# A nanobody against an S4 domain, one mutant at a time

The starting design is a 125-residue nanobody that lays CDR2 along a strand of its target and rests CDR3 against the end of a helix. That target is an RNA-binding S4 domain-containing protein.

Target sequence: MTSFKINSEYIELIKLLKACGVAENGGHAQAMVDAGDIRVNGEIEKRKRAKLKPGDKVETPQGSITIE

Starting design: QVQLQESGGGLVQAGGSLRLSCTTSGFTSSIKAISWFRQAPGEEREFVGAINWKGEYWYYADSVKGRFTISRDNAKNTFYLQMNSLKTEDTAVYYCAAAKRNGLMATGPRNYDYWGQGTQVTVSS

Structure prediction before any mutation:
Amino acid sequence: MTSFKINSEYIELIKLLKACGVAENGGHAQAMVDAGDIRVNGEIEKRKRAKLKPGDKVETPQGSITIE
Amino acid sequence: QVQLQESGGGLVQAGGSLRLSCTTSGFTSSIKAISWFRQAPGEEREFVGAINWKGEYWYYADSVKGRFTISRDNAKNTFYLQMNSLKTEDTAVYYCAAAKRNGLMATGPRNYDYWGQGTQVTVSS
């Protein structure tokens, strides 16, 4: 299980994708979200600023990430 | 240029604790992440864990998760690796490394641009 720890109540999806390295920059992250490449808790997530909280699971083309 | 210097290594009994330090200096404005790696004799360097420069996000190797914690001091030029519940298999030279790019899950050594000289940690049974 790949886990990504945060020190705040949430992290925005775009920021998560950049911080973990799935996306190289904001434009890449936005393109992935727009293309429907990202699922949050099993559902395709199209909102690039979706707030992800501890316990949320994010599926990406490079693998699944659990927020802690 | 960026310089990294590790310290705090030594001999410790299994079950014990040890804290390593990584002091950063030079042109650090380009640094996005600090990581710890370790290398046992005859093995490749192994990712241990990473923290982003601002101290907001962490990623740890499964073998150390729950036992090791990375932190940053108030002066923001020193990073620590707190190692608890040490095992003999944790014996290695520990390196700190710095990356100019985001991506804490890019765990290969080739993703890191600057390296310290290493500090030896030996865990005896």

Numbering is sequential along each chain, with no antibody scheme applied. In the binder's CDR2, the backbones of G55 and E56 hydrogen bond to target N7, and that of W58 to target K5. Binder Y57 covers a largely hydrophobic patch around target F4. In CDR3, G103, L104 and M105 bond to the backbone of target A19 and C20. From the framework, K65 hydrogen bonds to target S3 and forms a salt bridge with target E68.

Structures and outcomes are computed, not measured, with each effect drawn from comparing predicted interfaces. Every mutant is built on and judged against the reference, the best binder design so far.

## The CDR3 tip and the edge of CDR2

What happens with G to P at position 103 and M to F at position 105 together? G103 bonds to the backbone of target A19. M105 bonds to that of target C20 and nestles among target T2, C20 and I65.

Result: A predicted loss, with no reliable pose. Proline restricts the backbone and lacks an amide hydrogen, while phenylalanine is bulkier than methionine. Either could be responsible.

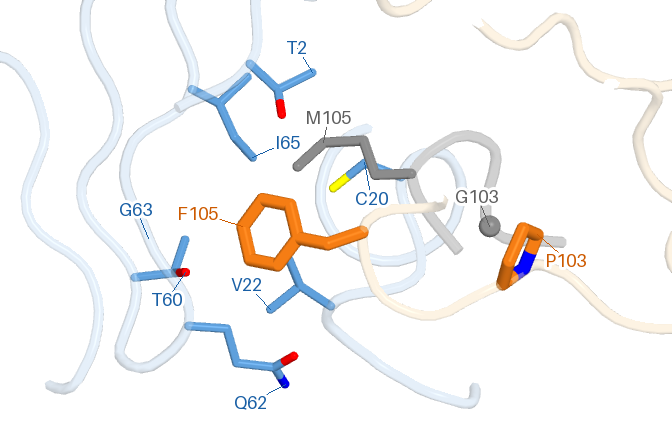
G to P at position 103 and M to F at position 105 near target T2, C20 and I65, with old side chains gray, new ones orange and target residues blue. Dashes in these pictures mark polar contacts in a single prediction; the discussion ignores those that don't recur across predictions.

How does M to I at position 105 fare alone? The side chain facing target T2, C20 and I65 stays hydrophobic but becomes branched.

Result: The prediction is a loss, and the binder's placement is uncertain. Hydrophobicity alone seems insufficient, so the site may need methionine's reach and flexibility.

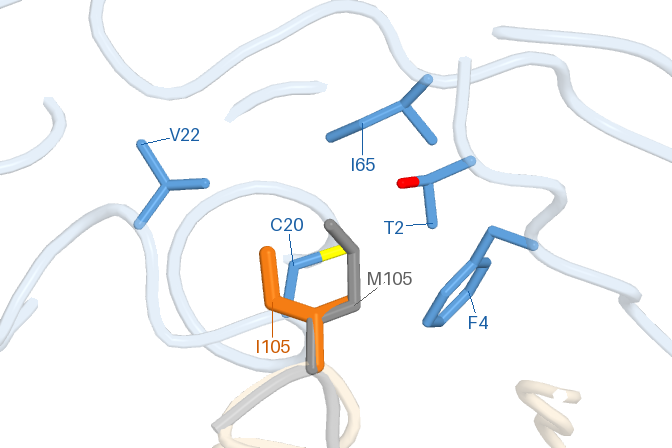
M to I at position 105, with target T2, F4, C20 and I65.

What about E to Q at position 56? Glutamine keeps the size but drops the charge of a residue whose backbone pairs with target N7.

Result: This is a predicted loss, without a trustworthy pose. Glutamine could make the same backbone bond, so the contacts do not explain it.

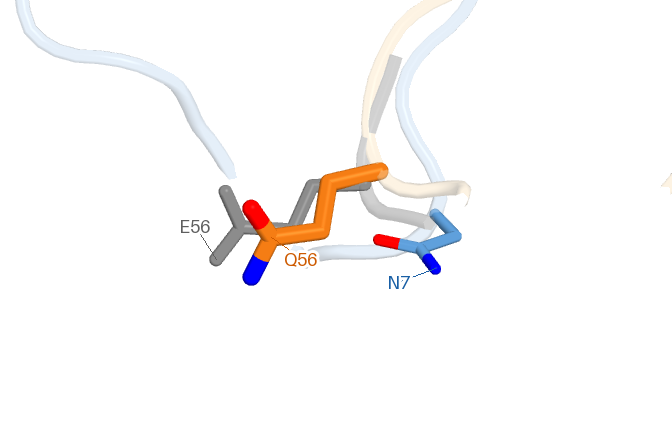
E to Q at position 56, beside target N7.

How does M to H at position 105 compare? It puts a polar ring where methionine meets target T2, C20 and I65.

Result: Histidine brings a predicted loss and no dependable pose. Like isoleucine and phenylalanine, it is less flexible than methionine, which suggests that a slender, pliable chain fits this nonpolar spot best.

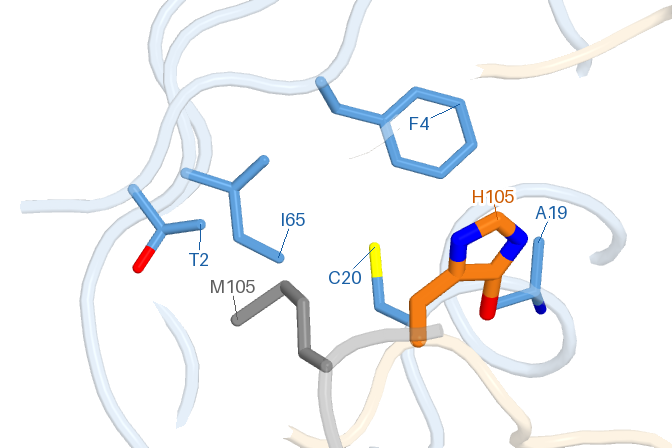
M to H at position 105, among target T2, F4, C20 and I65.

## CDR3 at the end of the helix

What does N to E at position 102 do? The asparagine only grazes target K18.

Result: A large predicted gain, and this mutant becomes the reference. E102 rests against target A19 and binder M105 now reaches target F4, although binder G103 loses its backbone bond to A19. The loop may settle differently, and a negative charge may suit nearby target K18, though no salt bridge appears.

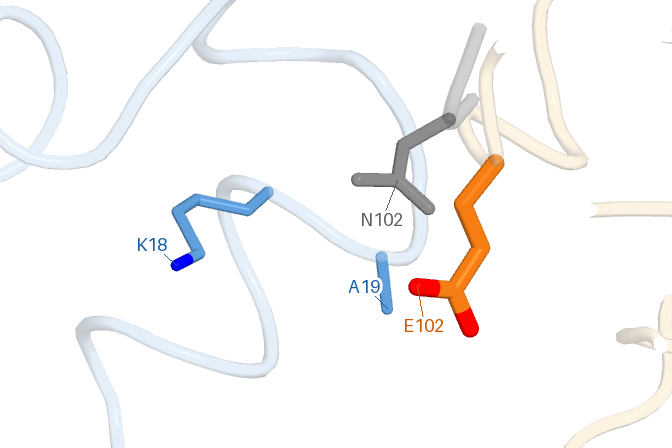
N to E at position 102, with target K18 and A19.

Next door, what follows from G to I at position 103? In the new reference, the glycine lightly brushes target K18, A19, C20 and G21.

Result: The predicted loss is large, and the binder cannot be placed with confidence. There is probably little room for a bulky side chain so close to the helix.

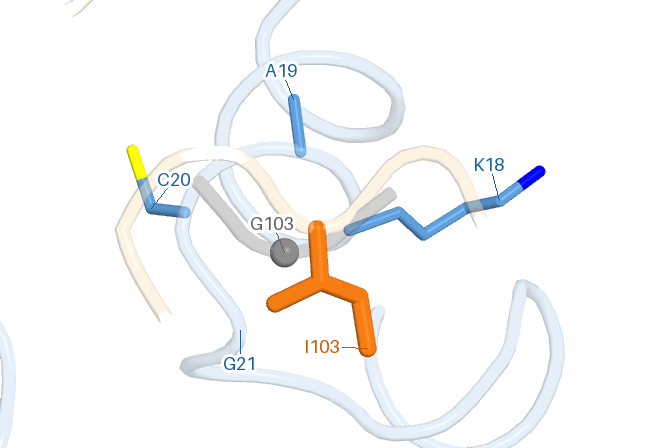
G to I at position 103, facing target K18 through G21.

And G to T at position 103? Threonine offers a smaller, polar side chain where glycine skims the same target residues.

***

## INSTRUCTIONS TO FOLLOW
Retype the records exactly. Any image in them should not appear in what you write.

## SOLUTION FOR THIS PROBLEM
# A nanobody against an S4 domain, one mutant at a time

The starting design is a 125-residue nanobody that lays CDR2 along a strand of its target and rests CDR3 against the end of a helix. That target is an RNA-binding S4 domain-containing protein.

Target sequence: MTSFKINSEYIELIKLLKACGVAENGGHAQAMVDAGDIRVNGEIEKRKRAKLKPGDKVETPQGSITIE

Starting design: QVQLQESGGGLVQAGGSLRLSCTTSGFTSSIKAISWFRQAPGEEREFVGAINWKGEYWYYADSVKGRFTISRDNAKNTFYLQMNSLKTEDTAVYYCAAAKRNGLMATGPRNYDYWGQGTQVTVSS

Structure prediction before any mutation:
Amino acid sequence: MTSFKINSEYIELIKLLKACGVAENGGHAQAMVDAGDIRVNGEIEKRKRAKLKPGDKVETPQGSITIE
Amino acid sequence: QVQLQESGGGLVQAGGSLRLSCTTSGFTSSIKAISWFRQAPGEEREFVGAINWKGEYWYYADSVKGRFTISRDNAKNTFYLQMNSLKTEDTAVYYCAAAKRNGLMATGPRNYDYWGQGTQVTVSS
């Protein structure tokens, strides 16, 4: 299980994708979200600023990430 | 240029604790992440864990998760690796490394641009 720890109540999806390295920059992250490449808790997530909280699971083309 | 210097290594009994330090200096404005790696004799360097420069996000190797914690001091030029519940298999030279790019899950050594000289940690049974 790949886990990504945060020190705040949430992290925005775009920021998560950049911080973990799935996306190289904001434009890449936005393109992935727009293309429907990202699922949050099993559902395709199209909102690039979706707030992800501890316990949320994010599926990406490079693998699944659990927020802690 | 960026310089990294590790310290705090030594001999410790299994079950014990040890804290390593990584002091950063030079042109650090380009640094996005600090990581710890370790290398046992005859093995490749192994990712241990990473923290982003601002101290907001962490990623740890499964073998150390729950036992090791990375932190940053108030002066923001020193990073620590707190190692608890040490095992003999944790014996290695520990390196700190710095990356100019985001991506804490890019765990290969080739993703890191600057390296310290290493500090030896030996865990005896």

Numbering is sequential along each chain, with no antibody scheme applied. In the binder's CDR2, the backbones of G55 and E56 hydrogen bond to target N7, and that of W58 to target K5. Binder Y57 covers a largely hydrophobic patch around target F4. In CDR3, G103, L104 and M105 bond to the backbone of target A19 and C20. From the framework, K65 hydrogen bonds to target S3 and forms a salt bridge with target E68.

Structures and outcomes are computed, not measured, with each effect drawn from comparing predicted interfaces. Every mutant is built on and judged against the reference, the best binder design so far.

## The CDR3 tip and the edge of CDR2

What happens with G to P at position 103 and M to F at position 105 together? G103 bonds to the backbone of target A19. M105 bonds to that of target C20 and nestles among target T2, C20 and I65.

Result: A predicted loss, with no reliable pose. Proline restricts the backbone and lacks an amide hydrogen, while phenylalanine is bulkier than methionine. Either could be responsible.

G to P at position 103 and M to F at position 105 near target T2, C20 and I65, with old side chains gray, new ones orange and target residues blue. Dashes in these pictures mark polar contacts in a single prediction; the discussion ignores those that don't recur across predictions.

How does M to I at position 105 fare alone? The side chain facing target T2, C20 and I65 stays hydrophobic but becomes branched.

Result: The prediction is a loss, and the binder's placement is uncertain. Hydrophobicity alone seems insufficient, so the site may need methionine's reach and flexibility.

M to I at position 105, with target T2, F4, C20 and I65.

What about E to Q at position 56? Glutamine keeps the size but drops the charge of a residue whose backbone pairs with target N7.

Result: This is a predicted loss, without a trustworthy pose. Glutamine could make the same backbone bond, so the contacts do not explain it.

E to Q at position 56, beside target N7.

How does M to H at position 105 compare? It puts a polar ring where methionine meets target T2, C20 and I65.

Result: Histidine brings a predicted loss and no dependable pose. Like isoleucine and phenylalanine, it is less flexible than methionine, which suggests that a slender, pliable chain fits this nonpolar spot best.

M to H at position 105, among target T2, F4, C20 and I65.

## CDR3 at the end of the helix

What does N to E at position 102 do? The asparagine only grazes target K18.

Result: A large predicted gain, and this mutant becomes the reference. E102 rests against target A19 and binder M105 now reaches target F4, although binder G103 loses its backbone bond to A19. The loop may settle differently, and a negative charge may suit nearby target K18, though no salt bridge appears.

N to E at position 102, with target K18 and A19.

Next door, what follows from G to I at position 103? In the new reference, the glycine lightly brushes target K18, A19, C20 and G21.

Result: The predicted loss is large, and the binder cannot be placed with confidence. There is probably little room for a bulky side chain so close to the helix.

G to I at position 103, facing target K18 through G21.

And G to T at position 103? Threonine offers a smaller, polar side chain where glycine skims the same target residues.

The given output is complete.